The reason the plane waves on a plane are easier is that these are eigenfunctions of momentum, and momentum generates translations, and translations commute.
Spherical harmonics are eigenfunctions of angular momentum, and angular momentum generates rotations, and rotations do not commute.
From there, you need to get into group theory and representation theory for a deeper understanding.
Without doing that, I think the most important thing to understand is that at fixed $l$, the spherical harmonics are closed under rotations. The means, rotations mix the $m$ functions, but not the different $l$ values.

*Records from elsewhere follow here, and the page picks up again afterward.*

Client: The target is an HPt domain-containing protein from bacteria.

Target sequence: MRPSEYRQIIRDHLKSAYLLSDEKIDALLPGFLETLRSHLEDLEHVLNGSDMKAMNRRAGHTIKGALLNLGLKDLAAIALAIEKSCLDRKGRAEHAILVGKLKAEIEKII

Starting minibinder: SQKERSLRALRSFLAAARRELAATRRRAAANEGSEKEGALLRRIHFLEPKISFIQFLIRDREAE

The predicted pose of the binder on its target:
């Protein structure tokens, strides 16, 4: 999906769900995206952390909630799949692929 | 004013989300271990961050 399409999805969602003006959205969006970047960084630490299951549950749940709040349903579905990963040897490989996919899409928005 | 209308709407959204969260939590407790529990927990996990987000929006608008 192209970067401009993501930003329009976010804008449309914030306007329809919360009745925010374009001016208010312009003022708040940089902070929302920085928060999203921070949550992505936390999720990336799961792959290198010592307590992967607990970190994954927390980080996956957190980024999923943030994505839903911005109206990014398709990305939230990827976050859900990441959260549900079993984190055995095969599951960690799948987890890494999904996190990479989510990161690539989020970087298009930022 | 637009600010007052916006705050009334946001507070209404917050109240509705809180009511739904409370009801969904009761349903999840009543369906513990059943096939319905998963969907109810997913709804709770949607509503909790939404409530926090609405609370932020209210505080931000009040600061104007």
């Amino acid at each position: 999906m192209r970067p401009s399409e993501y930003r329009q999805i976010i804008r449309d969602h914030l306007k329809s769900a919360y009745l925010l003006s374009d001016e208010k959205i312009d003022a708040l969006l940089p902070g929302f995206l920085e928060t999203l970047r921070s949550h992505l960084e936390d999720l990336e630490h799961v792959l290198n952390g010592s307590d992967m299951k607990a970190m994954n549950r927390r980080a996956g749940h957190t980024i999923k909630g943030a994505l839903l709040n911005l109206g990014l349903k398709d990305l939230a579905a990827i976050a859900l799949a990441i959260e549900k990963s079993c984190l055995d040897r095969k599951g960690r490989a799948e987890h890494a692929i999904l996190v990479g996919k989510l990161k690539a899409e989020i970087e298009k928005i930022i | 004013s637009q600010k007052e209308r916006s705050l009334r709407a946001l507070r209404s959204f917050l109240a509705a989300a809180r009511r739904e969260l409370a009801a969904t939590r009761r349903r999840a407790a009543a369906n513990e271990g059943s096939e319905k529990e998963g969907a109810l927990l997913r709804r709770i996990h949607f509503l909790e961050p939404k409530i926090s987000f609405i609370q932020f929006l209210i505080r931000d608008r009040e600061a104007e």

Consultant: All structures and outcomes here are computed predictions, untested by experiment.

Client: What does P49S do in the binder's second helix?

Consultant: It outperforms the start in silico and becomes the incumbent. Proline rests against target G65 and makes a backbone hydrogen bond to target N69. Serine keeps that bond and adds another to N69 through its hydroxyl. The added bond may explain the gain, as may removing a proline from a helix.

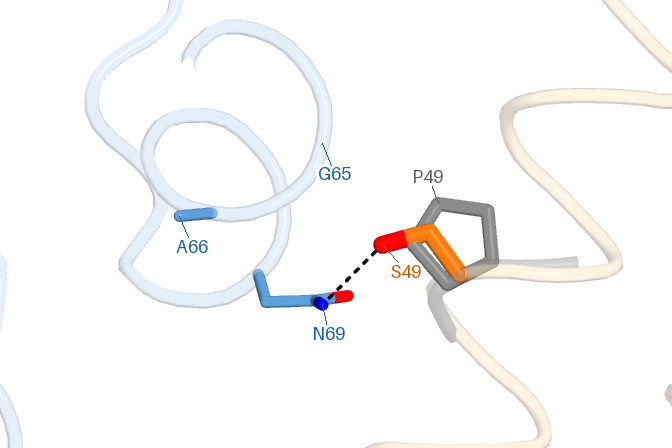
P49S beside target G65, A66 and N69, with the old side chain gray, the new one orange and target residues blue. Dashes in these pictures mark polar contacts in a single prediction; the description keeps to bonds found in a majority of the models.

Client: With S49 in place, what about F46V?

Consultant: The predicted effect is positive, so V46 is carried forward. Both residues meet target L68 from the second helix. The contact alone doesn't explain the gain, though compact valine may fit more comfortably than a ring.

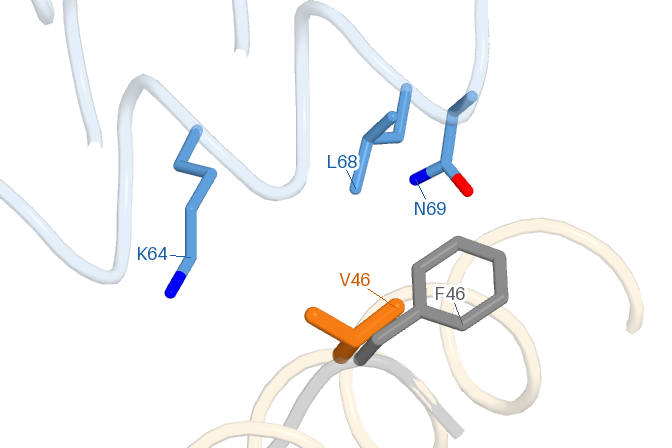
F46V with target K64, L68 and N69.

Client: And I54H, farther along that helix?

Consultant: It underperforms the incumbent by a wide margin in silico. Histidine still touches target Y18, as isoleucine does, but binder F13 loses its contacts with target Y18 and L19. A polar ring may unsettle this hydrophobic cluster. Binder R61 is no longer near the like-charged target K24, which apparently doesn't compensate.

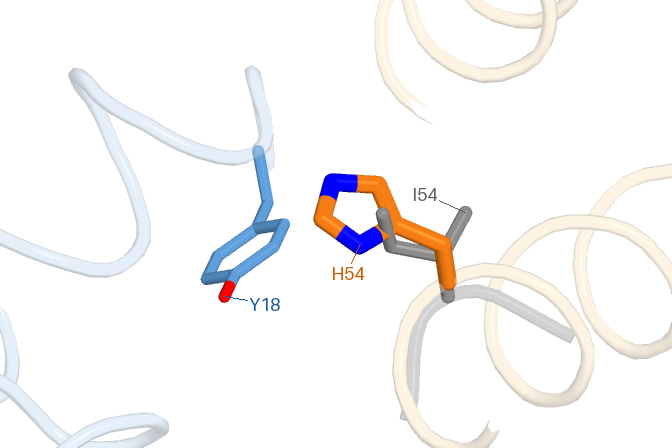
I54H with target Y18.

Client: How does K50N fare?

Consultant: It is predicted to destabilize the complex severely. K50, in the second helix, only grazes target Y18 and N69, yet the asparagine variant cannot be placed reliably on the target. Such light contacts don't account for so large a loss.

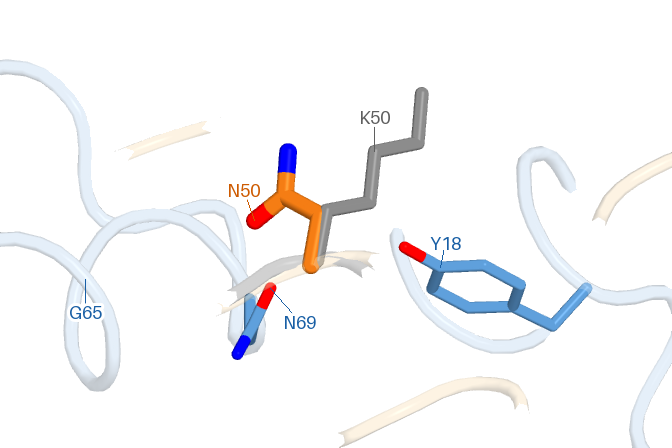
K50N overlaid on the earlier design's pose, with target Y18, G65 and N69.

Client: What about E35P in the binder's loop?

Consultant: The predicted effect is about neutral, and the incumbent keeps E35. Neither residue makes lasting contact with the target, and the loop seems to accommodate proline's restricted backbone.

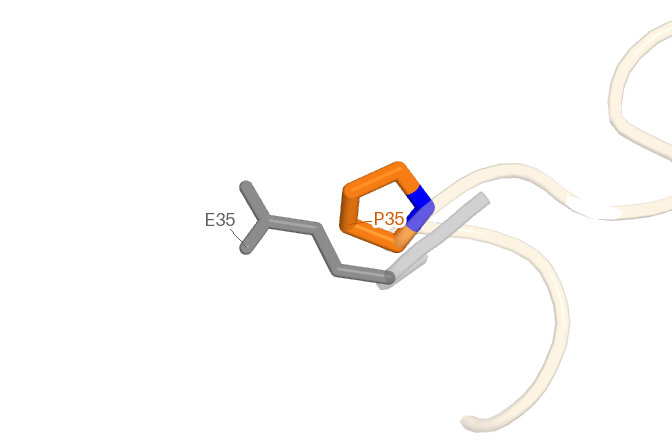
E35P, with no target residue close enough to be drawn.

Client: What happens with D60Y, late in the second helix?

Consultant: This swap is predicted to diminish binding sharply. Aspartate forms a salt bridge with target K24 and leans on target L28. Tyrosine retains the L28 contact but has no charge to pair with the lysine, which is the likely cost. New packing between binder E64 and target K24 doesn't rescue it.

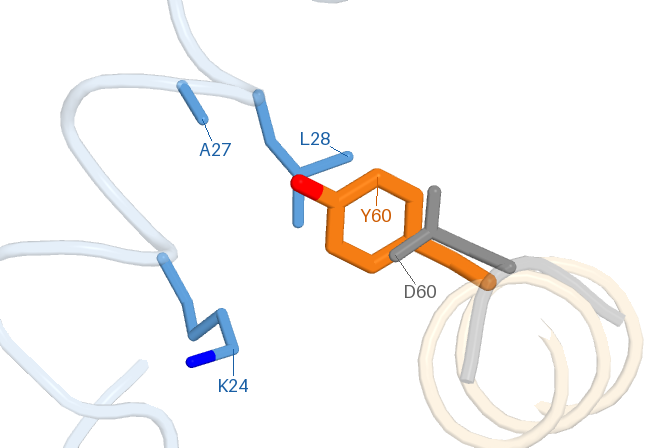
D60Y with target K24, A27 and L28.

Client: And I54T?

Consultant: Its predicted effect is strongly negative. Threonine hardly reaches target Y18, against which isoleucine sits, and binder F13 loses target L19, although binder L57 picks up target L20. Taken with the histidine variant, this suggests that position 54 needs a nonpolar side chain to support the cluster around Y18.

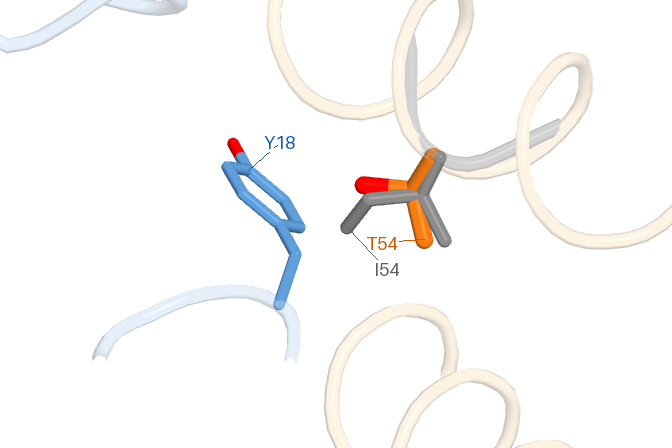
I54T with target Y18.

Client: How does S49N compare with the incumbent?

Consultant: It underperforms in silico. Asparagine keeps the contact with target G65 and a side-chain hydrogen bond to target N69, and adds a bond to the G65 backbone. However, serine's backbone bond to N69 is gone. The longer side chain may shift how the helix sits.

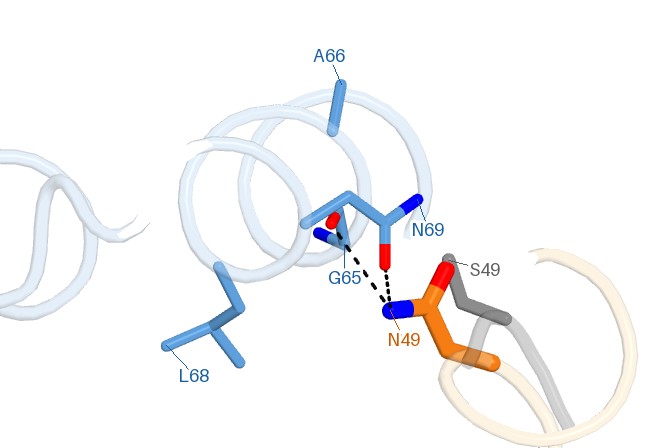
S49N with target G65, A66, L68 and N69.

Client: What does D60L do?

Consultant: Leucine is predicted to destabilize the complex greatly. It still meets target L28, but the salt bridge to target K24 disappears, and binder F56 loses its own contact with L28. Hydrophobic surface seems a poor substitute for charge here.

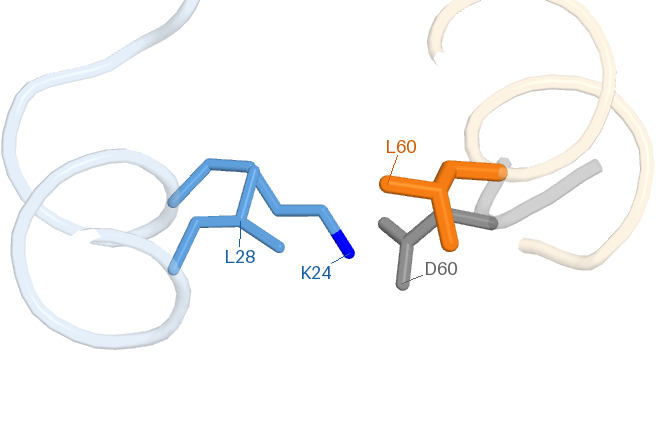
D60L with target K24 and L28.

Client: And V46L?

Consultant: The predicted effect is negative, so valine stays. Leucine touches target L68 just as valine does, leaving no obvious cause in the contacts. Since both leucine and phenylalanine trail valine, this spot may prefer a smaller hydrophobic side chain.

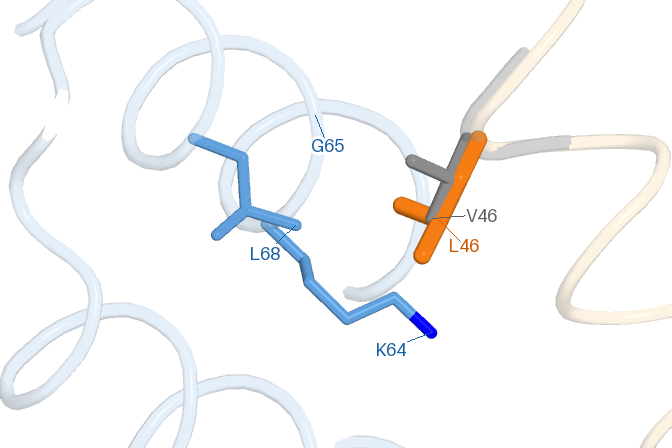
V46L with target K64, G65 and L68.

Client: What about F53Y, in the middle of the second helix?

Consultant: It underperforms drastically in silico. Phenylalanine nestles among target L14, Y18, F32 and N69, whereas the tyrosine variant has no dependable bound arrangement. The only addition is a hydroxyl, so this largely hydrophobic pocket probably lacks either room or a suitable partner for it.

This means each $l$ has a geometric meaning on the sphere. For $l=0$:
$$ Y_0^0(\theta, \phi) = \frac 1 {\sqrt{4 \pi}} $$
is rotationally invariant. It is uniform, a.k.a.: the 'monopole', a.k.a. a perfect sphere.

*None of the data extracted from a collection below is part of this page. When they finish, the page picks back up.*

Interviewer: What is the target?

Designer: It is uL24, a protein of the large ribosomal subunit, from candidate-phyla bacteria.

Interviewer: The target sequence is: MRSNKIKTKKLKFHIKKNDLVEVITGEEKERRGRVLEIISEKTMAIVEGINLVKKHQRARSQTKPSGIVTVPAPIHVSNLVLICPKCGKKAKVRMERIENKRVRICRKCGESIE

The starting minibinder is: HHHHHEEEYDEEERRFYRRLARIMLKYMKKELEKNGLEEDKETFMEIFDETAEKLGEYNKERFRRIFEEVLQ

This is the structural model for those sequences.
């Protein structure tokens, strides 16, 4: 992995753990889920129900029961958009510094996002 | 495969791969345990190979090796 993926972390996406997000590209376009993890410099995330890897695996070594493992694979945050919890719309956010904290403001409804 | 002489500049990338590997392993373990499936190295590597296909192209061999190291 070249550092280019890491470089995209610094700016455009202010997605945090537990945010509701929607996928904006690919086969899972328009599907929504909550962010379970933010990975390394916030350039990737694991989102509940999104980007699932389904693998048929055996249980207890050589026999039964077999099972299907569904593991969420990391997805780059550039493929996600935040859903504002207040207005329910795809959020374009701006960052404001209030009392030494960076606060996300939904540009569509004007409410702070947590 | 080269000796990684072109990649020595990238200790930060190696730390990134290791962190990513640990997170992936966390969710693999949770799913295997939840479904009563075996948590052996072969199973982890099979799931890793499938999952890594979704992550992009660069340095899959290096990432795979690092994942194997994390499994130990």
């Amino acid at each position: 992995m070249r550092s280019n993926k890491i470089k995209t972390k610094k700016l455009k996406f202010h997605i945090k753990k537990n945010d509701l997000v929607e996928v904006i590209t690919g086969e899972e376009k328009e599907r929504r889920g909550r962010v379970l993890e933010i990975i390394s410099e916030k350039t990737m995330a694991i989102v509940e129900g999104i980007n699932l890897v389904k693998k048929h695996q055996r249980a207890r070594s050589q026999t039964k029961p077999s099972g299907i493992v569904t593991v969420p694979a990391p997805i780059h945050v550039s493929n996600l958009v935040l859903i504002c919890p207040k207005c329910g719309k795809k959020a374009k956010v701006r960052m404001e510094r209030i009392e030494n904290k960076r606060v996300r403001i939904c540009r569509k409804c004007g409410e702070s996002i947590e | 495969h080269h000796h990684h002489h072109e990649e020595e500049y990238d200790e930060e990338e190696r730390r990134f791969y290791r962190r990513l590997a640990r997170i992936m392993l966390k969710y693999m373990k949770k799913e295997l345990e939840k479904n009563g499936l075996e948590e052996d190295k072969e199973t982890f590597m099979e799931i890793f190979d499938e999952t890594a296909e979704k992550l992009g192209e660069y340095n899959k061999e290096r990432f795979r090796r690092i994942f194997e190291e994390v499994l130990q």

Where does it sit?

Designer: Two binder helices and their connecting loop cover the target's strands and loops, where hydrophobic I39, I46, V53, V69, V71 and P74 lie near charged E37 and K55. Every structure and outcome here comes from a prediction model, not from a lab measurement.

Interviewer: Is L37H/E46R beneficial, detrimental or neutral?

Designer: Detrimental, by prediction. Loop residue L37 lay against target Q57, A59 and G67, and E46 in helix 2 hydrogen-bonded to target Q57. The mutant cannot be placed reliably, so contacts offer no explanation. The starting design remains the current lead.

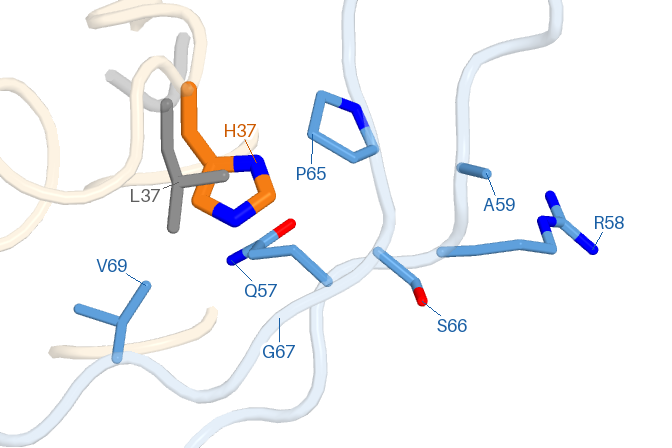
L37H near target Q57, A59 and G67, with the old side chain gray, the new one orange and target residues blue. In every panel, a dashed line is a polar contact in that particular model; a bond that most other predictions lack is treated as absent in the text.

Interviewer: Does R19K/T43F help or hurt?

The 3 $Y_1^m$ are linear combinations of $x$, $y$, and $z$, which of course are closed under rotations...it's just $(x,y,z)$ which transform like a vector. They also quantify the dipole moment of a distribution on a sphere.

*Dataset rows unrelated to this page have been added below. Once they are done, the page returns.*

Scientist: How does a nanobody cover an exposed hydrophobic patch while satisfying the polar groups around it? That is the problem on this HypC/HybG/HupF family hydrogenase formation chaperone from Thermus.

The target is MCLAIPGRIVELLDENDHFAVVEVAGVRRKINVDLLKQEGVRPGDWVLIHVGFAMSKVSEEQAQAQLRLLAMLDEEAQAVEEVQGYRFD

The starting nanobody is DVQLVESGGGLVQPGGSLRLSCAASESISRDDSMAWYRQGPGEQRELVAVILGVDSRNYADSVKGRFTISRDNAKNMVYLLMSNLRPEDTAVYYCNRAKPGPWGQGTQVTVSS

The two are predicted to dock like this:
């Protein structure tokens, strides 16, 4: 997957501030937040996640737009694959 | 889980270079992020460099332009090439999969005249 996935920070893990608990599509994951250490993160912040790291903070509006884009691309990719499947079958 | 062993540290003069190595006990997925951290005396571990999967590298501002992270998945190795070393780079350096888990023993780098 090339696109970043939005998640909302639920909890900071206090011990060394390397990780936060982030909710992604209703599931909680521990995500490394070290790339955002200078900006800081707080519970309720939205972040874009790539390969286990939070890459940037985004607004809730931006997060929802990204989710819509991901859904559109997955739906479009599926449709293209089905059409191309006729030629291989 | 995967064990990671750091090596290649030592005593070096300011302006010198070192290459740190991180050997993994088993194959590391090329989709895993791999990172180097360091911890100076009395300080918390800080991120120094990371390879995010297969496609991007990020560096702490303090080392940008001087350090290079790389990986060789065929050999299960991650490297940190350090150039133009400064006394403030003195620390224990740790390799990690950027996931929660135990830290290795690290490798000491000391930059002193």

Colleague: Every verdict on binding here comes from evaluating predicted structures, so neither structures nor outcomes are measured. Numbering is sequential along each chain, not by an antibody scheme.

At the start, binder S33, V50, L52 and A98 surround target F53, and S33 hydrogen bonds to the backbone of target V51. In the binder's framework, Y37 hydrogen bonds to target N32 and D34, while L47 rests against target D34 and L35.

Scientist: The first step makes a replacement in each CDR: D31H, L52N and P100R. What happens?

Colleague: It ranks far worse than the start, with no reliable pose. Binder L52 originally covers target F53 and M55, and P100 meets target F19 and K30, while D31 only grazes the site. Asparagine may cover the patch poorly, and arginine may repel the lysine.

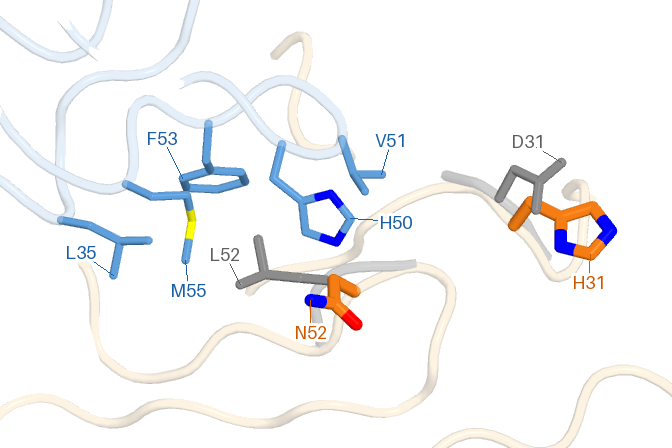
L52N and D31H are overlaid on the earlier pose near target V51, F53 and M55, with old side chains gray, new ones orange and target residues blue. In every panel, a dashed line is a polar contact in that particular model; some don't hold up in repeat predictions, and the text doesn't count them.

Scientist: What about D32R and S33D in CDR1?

The 5 $Y_2^m$ describe the various quadrupole moments. $Y_2^0$ describes cylindrically symmetric ($m=0$) oblateness/prolateness, while $Y_2^{\pm 2}$ is a elongation/squishing versus longitude. The $Y_2^{\pm 1}$ can be diagonalized away by the correct choice of axes.
From there you move onto higher multipole moments to describe any shape. The Earth's gravitational field, for instance, is not perfectly spherical, and the current best model of it, EGM-08, is a spherical harmonic expansion to degree $l=2190$ and order $|m|=2159$, which resolves features around 19 km.
The Spherical Harmonics are a complete orthonormal basis for the space of the functions defined on the sphere.
This statement means:
You can decompose any arbitrary function $f(\theta,\phi)$
defined on the sphere (i.e. for $0\le\theta\le\pi$ and $0\le\phi\le 2\pi$)
into a series of the spherical harmonics $Y_{l,m}(\theta,\phi)$:
$$f(\theta,\phi)=\sum_{l=0}^{\infty}\sum_{m=-l}^{+l}f_{l,m}Y_{l,m}(\theta,\phi)$$
The word "complete" in the statement above means, the function $f(\theta,\phi)$ can completely (i.e. without any remainder) decomposed into spherical harmonics, so that you actually have an equality in the formula above.
The word "orthonormal" in the statement above means, the functions $Y_{l,m}(\theta,\phi)$ satisfy the following orthonormality relations: $$\int_0^{2\pi} d\phi \int_0^\pi d\theta\ \sin\theta \ Y_{l,m}(\theta,\phi)\ Y_{l',m'}^*(\theta,\phi) =\delta_{l,l'}\delta_{m,m'} =\begin{cases} 1, &\text{ if } l=l' \text{ and } m=m' \\ 0 &\text{ else } \end{cases}$$
Using these orthonormality relations you can prove the following formula to find all the coefficients $f_{l,m}$ from the function $f(\theta,\phi)$:
$$f_{l,m}=\int_0^{2\pi}d\phi \int_0^{\pi}d\theta\ \sin\theta\ f(\theta,\phi)\ Y_{l,m}^*(\theta,\phi)$$
You can find more information about this in Wikipedia section "Spherical harmonics expansion".
$P_{l,0}$, called Legendre's polynomials, are a complete orthonormal basis on the circle.
This statement means a similar thing:
You can decompose any function $g(\theta)$ defined on the circle
(i.e. for $0\le\theta\le\pi$)
into a series of the Legendre polynomials $P_{l,0}(\theta)$:
$$g(\theta)=\sum_{l=0}^\infty g_l P_{l,0}(\theta)$$
"Complete" and "orthonormal" have similar meanings as above. And you can find the coefficients $g_l$ from the function $g(\theta)$ by $$g_l=\int_0^\pi d\theta\ \sin\theta\ g(\theta)\ P_{l,0}^*(\theta)$$